Problem requirements →
Would you copy out, exactly as written, each line from the one containing "F80L beside target" to the end of the records below?

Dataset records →

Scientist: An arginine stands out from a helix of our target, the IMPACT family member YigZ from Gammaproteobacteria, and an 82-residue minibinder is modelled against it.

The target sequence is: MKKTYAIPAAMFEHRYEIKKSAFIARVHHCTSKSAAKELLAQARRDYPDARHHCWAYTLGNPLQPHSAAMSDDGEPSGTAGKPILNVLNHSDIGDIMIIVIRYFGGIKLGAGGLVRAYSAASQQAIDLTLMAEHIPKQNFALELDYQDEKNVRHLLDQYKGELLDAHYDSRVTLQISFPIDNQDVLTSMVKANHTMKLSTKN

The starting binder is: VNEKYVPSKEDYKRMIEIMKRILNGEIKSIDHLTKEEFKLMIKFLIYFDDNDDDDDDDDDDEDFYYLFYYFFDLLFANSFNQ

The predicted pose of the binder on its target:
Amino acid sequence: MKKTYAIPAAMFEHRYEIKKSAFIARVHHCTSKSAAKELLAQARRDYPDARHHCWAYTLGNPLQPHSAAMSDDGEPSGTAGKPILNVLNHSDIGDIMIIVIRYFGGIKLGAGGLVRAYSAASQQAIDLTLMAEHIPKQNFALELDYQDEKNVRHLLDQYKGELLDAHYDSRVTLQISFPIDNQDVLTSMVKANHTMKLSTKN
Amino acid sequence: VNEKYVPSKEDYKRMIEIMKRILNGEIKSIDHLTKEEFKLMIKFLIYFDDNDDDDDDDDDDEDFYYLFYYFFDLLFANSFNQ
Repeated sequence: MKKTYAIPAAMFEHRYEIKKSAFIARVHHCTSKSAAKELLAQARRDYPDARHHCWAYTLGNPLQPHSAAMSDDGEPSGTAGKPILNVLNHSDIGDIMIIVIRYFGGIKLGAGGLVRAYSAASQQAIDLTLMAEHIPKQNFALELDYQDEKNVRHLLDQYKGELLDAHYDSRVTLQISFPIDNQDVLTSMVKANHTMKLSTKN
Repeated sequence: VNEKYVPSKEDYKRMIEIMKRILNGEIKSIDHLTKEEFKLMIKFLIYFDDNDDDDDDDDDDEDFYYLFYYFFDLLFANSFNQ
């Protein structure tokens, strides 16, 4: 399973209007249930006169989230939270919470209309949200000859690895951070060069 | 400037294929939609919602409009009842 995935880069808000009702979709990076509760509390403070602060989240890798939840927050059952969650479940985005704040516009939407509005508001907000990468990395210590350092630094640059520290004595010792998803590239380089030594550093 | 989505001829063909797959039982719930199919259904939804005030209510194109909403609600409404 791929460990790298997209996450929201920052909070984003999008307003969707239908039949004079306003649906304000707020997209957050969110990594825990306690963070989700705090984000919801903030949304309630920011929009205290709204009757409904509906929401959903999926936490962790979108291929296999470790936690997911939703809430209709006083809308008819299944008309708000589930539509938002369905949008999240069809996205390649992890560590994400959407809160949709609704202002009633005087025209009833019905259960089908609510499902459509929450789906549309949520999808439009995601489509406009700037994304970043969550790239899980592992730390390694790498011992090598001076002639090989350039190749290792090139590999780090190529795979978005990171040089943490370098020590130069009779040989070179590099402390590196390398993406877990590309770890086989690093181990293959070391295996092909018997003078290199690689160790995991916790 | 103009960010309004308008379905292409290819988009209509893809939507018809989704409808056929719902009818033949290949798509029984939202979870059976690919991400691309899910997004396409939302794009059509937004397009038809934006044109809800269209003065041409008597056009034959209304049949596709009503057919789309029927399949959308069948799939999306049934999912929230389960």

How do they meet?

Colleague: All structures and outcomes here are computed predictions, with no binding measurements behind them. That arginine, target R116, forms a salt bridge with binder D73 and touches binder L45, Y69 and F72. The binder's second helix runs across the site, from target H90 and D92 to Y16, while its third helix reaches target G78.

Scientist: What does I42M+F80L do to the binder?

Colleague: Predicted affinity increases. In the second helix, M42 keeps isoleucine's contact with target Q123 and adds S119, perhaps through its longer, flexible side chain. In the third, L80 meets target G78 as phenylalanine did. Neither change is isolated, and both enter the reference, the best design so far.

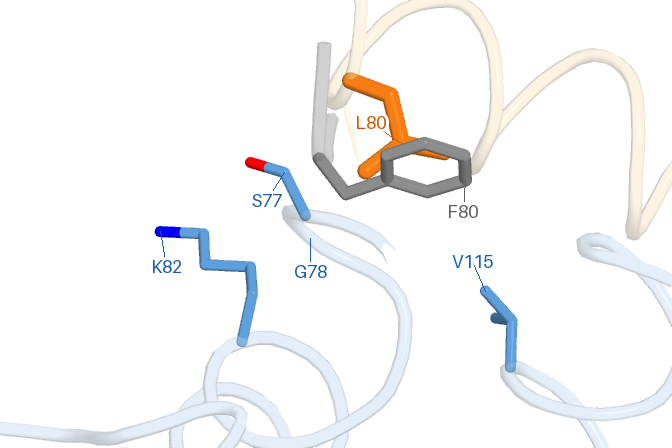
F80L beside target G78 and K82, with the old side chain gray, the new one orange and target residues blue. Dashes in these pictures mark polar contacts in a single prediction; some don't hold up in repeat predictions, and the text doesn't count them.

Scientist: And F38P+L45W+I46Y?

Solution to the problem →
F80L beside target G78 and K82, with the old side chain gray, the new one orange and target residues blue. Dashes in these pictures mark polar contacts in a single prediction; some don't hold up in repeat predictions, and the text doesn't count them.

Scientist: And F38P+L45W+I46Y?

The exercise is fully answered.